Will's newspaper column appears twice weekly in 480 newspapers and has been syndicated nationally by The Washington Post Writers Group since 1974. He writes occasionally for The London Daily Telegraph. He also is a television news analyst for Capital Cities/ABC News Television Group, and became a founding member of the panel of ABC's "This Week with David Brinkley" in 1981.
In addition to his 1977 Pulitzer for commentary for his newspaper columns, Will was named the best writer on any subject in a 1985 readers' poll conducted by The Washington Journalism Review. He has earned many awards for his Newsweek columns. In 1979, he was a finalist for the National Magazine Award for essays and criticism. He won the 1978 National Headliner Award for consistently outstanding feature columns, and the 1980 and 1991 Silurian Award for editorial writing. Women in Communications awarded him First Place/Interpretive Column in the 1991 Clarion Awards competition.

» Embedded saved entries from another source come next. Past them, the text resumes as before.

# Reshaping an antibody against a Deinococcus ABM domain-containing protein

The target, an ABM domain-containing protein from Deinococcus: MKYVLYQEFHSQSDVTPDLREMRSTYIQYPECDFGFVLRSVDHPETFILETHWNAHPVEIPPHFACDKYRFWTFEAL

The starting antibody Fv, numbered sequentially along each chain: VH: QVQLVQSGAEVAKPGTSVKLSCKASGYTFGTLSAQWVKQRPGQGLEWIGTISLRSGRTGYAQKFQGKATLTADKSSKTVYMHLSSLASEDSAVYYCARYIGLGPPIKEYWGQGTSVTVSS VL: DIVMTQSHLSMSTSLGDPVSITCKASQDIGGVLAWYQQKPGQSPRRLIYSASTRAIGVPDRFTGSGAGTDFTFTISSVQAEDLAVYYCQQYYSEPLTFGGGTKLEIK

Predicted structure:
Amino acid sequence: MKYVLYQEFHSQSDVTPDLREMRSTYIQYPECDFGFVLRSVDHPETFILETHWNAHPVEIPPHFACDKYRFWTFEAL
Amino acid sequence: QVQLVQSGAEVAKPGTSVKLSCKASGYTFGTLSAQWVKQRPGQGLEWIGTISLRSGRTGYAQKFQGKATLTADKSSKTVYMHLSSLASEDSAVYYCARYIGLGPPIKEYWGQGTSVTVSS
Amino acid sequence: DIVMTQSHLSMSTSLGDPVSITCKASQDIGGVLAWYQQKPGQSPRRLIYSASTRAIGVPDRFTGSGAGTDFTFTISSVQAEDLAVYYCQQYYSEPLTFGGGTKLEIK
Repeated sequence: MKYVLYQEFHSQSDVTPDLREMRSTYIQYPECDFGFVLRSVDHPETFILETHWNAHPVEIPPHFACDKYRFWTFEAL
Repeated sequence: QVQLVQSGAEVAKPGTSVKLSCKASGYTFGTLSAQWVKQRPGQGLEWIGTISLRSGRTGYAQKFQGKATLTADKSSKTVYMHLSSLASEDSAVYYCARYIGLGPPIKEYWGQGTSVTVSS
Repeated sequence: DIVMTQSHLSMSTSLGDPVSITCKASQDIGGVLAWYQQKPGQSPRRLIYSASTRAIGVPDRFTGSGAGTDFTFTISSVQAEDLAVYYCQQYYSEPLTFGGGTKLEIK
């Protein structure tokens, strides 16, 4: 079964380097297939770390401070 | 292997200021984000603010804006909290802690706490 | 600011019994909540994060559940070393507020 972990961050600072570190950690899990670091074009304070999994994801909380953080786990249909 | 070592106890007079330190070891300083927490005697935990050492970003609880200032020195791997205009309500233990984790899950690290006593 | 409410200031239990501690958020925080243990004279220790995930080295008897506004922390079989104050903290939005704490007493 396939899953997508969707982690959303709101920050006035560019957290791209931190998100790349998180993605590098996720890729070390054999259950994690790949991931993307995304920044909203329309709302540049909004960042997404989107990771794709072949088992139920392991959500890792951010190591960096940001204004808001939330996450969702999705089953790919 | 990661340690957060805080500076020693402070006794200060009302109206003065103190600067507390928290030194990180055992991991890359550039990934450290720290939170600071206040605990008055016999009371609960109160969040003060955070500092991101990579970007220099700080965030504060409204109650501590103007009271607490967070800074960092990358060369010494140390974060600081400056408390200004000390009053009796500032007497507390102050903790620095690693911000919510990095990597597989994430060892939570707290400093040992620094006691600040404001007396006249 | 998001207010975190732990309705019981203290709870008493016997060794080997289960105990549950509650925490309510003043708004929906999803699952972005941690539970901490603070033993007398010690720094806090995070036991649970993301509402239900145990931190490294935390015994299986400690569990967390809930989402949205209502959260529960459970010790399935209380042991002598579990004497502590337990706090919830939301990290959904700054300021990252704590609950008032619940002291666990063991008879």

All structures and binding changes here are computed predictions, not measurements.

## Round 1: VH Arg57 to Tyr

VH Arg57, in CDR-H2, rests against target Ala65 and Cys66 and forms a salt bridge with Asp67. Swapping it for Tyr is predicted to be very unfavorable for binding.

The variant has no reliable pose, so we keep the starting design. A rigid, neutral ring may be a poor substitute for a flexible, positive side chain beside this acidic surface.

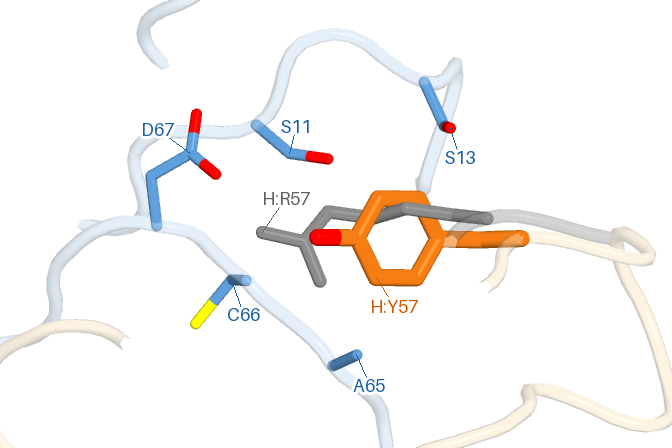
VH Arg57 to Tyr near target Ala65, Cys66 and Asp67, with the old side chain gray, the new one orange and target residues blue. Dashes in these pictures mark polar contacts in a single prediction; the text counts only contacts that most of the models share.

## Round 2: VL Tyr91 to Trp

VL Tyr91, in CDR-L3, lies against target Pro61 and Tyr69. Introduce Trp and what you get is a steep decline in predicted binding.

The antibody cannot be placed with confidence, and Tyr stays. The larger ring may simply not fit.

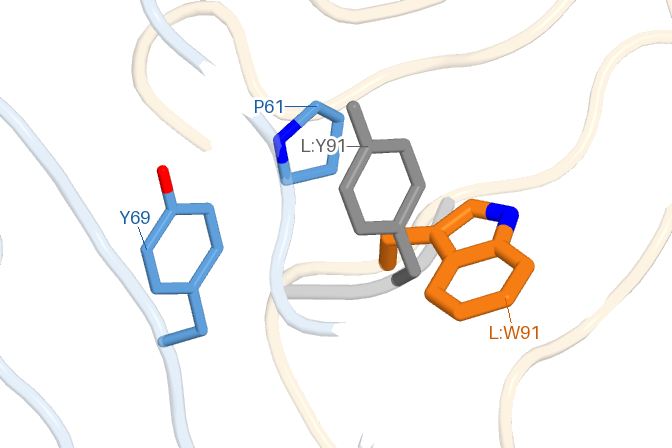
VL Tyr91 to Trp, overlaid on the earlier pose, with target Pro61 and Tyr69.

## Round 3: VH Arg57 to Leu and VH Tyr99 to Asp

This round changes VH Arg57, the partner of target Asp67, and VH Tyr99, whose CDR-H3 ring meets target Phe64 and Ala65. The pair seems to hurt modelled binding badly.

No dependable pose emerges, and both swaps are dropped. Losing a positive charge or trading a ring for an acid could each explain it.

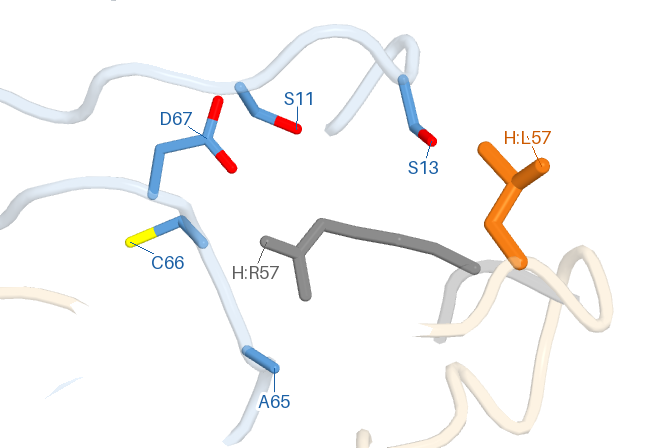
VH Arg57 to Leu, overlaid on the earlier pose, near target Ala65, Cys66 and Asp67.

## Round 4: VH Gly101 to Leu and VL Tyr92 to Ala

In November 1992, Will published a book of political theory entitled "Restoration: Congress, Term Limits and The Recovery of Deliberative Democracy." His book "Suddenly: The American Idea Abroad and At Home," was published in 1990 by The Free Press. Three other collections of columns from Newsweek and The Washington Post have been published: "The Pursuit of Happiness and Other Sobering Thoughts" (Harper & Row, 1978); "The Pursuit of Virtue and Other Tory Notions" (Simon & Schuster, 1982), and "The Morning After: American Success and Excesses/1981-1986" (The Free Press, 1986).
"Statecraft as Soulcraft: What Government Does" (Simon & Schuster, 1983) was originally the Godkin Lecture at Harvard University's Kennedy School of Government in 1981. "The New Season: A Spectator's Guide to the 1988 Election" was published in 1987 (Simon & Schuster). In 1990, "Men At Work: The Craft of Baseball," (Macmillan) became a bestseller.
Will was born in Champaign, Illinois in 1941, and educated at Trinity College in Hartford, Connecticut; Magdalene College, Oxford University, and at Princeton, where he received an M.A. and Ph.D. in politics. He has taught political philosophy at Michigan University and at the University of Toronto. For three years, Will served on the staff of the United States Senate for Gordon Allott (Republican, Colorado, from 1970-72). From 1973 through 1976, he was Washington editor of The National Review magazine. Will lives and works in the Washington, D.C. area.